In 1982-1989 I worked for the Mark Williams Company in Chicago, one of the great also-rans of the computer age. I retargeted their c compiler to the 68000, participated in the port of Coherent, a UNIX V7 clone, to the IBM-PC, produced the MWC c development system for the Atari-ST, and actually ported Coherent to the Atari ST, although that never became a product. I also participated in the design and production of ANSI C: A Lexical Guide [2].

In 1979-1981 I worked for the Sidereal Corporation, a manufacturer of computerized teletype terminals then located in Portland, Oregon. I retargeted the Kernighan and Ritchie UNIX c compiler to the 68000 architecture at the same time that Chris Terman was doing similar work at MIT using Steve Johnson's PCC package.

In 1978-1979 I worked at Reed on an NSF grant, starting under Dave DeSante and finishing under Steven Stearns, to develop computer programs for teaching population biology. This produced demonstrations of predator-prey interactions, competitive exclusion, the chaotic possiblilities of discrete logistic growth, and other models, all programmed in my own language which implemented matrix and vector operations in a free interpretation of Dirac's bra-ket notation. It also produced a paper[1] criticizing Joel Cohen's Food Webs and Niche Space for misunderstanding the mathematical methods it introduced for analysis of trophic relations.

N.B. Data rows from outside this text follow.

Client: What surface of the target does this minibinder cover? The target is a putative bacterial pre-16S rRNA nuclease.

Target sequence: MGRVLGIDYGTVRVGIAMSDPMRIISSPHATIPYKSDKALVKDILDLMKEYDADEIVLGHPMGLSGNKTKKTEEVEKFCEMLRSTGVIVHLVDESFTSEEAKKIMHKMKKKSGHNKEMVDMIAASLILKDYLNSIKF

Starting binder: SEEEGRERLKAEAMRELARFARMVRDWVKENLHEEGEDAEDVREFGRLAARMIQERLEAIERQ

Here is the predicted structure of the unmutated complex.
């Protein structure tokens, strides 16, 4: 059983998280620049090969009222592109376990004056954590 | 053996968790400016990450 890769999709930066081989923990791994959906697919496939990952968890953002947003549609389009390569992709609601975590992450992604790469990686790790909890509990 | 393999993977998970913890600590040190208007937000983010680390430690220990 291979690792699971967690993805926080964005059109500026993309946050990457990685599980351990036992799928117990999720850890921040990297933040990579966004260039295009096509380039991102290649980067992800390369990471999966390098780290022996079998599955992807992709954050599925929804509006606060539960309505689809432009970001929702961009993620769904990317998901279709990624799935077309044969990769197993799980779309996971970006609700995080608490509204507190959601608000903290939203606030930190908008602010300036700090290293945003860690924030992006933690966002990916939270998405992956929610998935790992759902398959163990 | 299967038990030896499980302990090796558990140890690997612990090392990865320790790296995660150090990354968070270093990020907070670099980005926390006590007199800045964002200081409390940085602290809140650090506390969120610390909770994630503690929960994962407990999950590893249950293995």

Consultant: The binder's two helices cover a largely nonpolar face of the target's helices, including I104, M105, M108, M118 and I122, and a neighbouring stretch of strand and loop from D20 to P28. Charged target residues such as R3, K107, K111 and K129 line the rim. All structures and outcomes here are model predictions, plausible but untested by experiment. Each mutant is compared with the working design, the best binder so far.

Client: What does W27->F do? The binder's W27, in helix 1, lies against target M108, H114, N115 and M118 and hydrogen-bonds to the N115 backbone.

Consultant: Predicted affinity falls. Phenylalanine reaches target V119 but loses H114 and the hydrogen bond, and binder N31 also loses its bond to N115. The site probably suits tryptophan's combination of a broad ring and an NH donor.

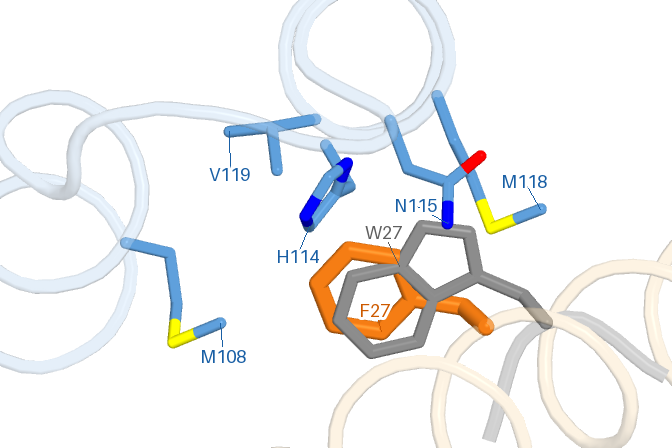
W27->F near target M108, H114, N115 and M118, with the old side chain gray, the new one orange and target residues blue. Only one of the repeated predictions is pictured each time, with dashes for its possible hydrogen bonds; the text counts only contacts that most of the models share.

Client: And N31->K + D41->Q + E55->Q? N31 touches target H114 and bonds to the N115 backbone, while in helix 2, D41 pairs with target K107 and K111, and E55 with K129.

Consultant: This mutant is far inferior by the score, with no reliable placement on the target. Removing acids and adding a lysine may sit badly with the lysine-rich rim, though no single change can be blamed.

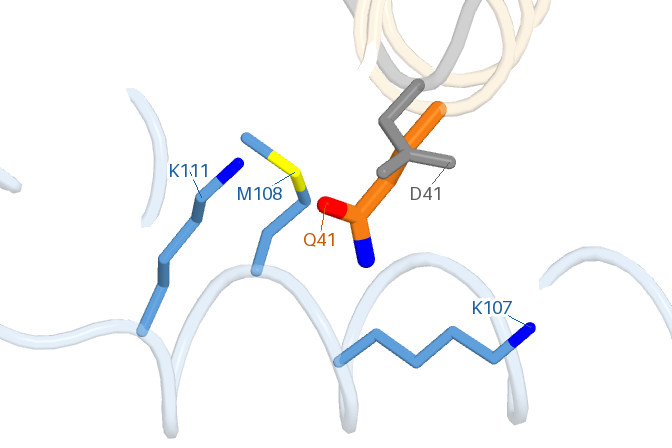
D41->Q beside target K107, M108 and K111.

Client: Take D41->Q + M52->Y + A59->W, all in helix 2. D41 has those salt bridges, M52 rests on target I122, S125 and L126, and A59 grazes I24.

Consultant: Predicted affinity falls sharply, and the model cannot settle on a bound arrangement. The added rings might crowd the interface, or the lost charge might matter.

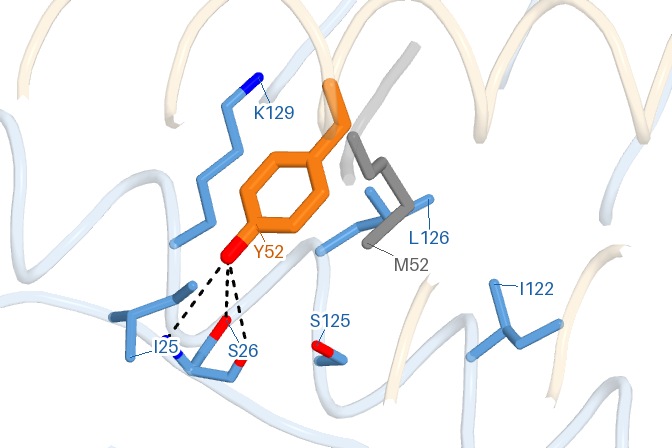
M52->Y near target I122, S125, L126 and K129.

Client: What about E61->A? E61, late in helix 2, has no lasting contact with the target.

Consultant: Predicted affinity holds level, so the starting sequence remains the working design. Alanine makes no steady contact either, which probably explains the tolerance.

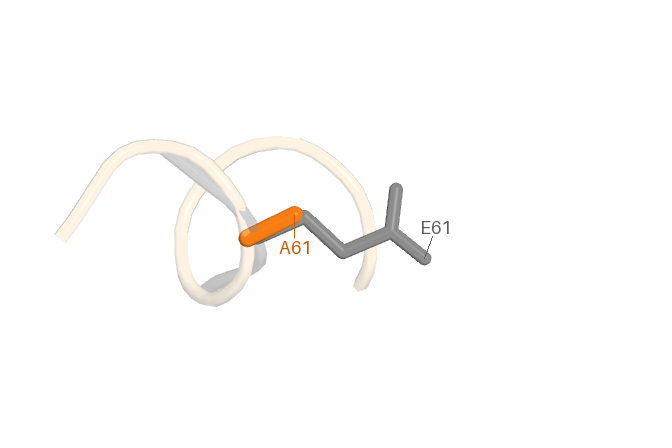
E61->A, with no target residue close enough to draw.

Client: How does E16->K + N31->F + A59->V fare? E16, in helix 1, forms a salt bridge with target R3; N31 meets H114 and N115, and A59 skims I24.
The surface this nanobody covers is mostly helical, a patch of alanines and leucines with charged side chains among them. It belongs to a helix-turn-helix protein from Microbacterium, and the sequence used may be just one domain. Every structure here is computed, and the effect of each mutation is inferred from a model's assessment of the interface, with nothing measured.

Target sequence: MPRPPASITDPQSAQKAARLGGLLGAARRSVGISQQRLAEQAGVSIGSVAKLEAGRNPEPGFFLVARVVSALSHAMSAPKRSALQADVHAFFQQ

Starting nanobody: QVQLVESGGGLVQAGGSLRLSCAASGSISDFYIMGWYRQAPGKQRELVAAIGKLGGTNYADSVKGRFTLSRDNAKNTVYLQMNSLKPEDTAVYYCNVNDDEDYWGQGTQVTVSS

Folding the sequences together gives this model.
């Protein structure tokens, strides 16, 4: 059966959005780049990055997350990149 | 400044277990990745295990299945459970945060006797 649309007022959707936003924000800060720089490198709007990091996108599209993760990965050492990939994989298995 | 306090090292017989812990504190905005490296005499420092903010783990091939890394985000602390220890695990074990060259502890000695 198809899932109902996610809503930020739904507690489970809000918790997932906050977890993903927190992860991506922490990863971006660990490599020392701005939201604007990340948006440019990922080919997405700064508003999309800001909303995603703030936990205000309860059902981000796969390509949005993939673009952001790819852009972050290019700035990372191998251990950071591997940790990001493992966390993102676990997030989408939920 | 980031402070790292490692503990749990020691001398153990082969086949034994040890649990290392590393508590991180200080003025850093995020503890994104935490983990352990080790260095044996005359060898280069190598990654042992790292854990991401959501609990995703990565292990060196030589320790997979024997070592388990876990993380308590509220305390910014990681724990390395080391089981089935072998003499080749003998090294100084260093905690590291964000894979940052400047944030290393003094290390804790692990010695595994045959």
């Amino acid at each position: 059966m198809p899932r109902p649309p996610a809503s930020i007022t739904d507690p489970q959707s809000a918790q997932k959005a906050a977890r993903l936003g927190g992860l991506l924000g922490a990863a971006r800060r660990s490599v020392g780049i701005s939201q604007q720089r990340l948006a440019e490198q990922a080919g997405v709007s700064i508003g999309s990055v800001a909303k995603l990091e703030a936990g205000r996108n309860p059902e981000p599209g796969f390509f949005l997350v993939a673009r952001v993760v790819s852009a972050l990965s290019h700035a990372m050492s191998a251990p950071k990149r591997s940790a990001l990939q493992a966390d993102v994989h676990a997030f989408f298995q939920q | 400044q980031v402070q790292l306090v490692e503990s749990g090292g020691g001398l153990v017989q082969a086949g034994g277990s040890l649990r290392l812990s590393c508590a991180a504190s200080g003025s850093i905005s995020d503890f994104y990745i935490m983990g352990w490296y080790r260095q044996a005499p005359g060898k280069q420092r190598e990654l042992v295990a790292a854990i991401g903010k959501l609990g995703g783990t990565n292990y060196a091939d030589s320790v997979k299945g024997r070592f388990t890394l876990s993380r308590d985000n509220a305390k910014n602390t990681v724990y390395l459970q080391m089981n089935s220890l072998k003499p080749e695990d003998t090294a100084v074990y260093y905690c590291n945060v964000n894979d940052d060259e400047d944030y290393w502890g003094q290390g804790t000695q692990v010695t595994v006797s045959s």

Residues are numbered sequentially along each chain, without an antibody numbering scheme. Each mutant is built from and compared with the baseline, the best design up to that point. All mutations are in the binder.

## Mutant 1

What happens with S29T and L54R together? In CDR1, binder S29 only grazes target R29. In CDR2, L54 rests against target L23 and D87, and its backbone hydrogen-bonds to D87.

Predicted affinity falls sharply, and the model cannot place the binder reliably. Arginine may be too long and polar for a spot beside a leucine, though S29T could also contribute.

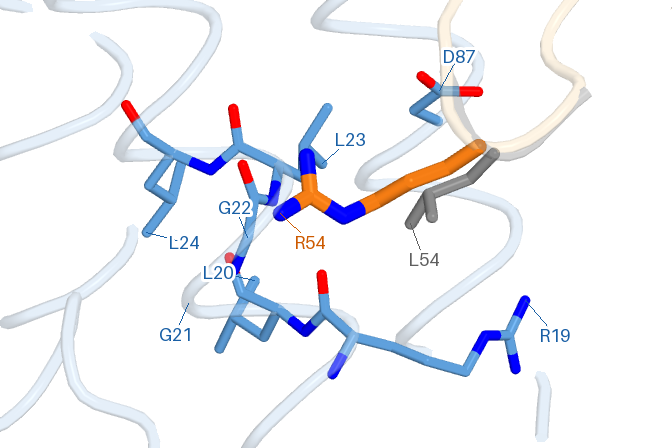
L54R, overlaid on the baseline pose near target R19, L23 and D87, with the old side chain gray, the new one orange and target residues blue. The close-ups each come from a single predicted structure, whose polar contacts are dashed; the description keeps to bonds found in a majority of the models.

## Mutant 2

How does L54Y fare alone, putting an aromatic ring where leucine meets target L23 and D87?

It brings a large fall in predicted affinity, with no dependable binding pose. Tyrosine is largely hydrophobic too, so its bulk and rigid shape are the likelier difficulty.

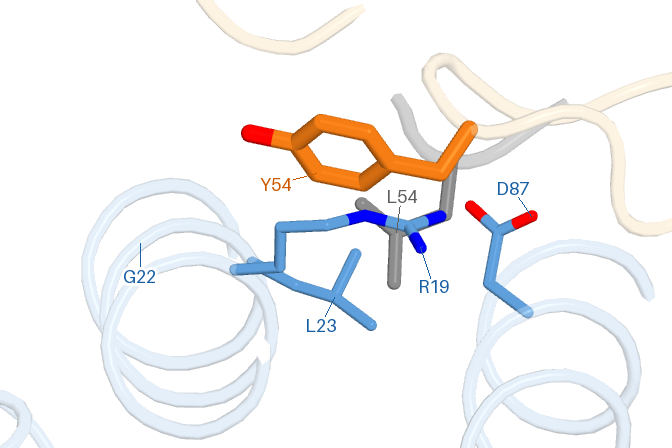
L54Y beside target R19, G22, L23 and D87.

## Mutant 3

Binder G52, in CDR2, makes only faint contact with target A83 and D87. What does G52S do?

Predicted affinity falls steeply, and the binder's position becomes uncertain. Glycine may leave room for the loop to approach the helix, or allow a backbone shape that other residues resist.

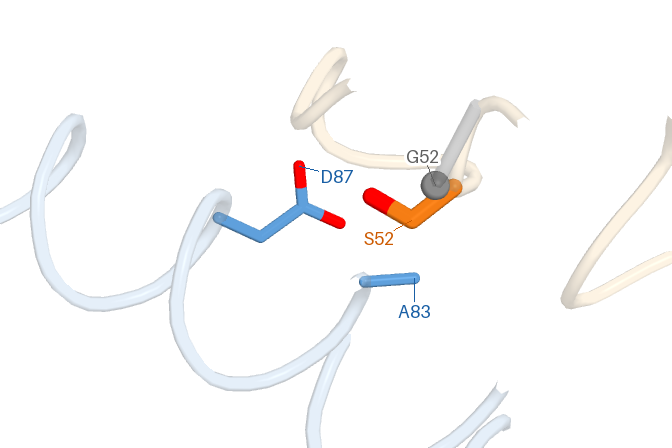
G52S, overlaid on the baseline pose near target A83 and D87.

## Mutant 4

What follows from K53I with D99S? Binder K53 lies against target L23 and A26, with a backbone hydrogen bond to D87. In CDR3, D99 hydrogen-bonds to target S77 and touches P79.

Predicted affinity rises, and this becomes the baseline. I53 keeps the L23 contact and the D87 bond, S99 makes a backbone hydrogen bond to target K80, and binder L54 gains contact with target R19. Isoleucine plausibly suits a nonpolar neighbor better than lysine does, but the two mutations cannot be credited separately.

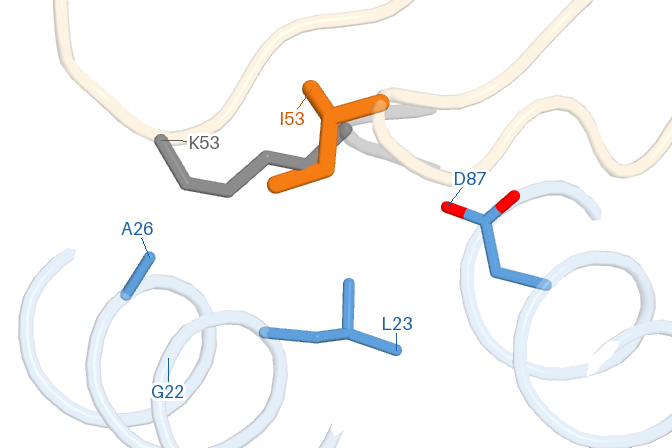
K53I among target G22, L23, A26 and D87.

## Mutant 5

I graduated from Reed College in 1978 with a degree in Chemistry and a concentration in Biology. My senior thesis examined the expected frequencies of palindromes in DNA sequences by comparing their frequencies in native DNA to their frequencies the same sequences transformed by global transition, transversion, and transition-transversion mutations, and employed lots of nifty monochrome graphics printed from the Tektronix 4014 terminals onto their dedicated thermal printer.

Publications

[1]
Roger E Critchlow Jr and Steven Stearns, The Structure of Food Webs, The American Naturalist 1982, Vol. 120, pp. 478-499.
[2]
Mark Williams Company, ANSI C: A Lexical Guide, 1988, Prentice-Hall, Englewood Cliffs, NJ. ISBN-0-13-037814-3.
[3]
Ajay N. Jain, Thomas G. Dietterich, Richard H. Lathrop, David Chapman, Roger E. Critchlow Jr., Barr E. Bauer, Teresa A. Webster, and Tomas Lozano-Perez, Compass: A shape-base machine learning tool for drug design, Journal of Computer-Aided Molecular Design, 1994, 8: 635-652.
[4]
David Chapman, Nomi Harris, John Park, and Roger E Critchlow Jr, Navigator: Tools for informal structure-activity relationship discovery, Journal of Molecular Graphics, 1995, 13: 240-249.
[5]
David Chapman, Roger Critchlow, Ajay N. Jain, Rick Lathrop, Tomas L. Perez, Tom Dietterich, Machine-Learning Approach to Modeling Biological Activity for Molecular Design and to Modeling Other Characteristics, United States Patent 5,526,281, June 11, 1996.
[6]
Eric J. Martin, David C. Spellmeyer, Roger E. Critchlow Jr., and Jeffrey M. Blaney, Does Combinatorial Chemistry Obviate Computer-Aided Drug Design?, in Lipkowitz, Kenny B., and Boyd, Donald B., Reviews in Computational Chemistry, Volume 10, 1997, VCH Publishers, New York. ISBN-1-56081-957-X.
[7]
Martin, E. J.,Critchlow, R. E., Beyond Mere Diversity: Tailoring Combinatorial Libraries for Drug Discovery, Journal of Combinatorial Chemistry; 1999; 1(1); 32-45.
[8]
Roger E Critchlow Jr, Mankala, a demonstration Java applet, in Koosis, Donald J., and Koosis David, Java Programming for Dummies, 1996, IDG Books, Foster City, CA.
[9]
Roger E Critchlow Jr, Doodle, a demonstration PalmOS application, in O'Hara, Liz, and Schettino, John, PalmOS Programming for Dummies, 1999, IDG Books, Foster City, CA.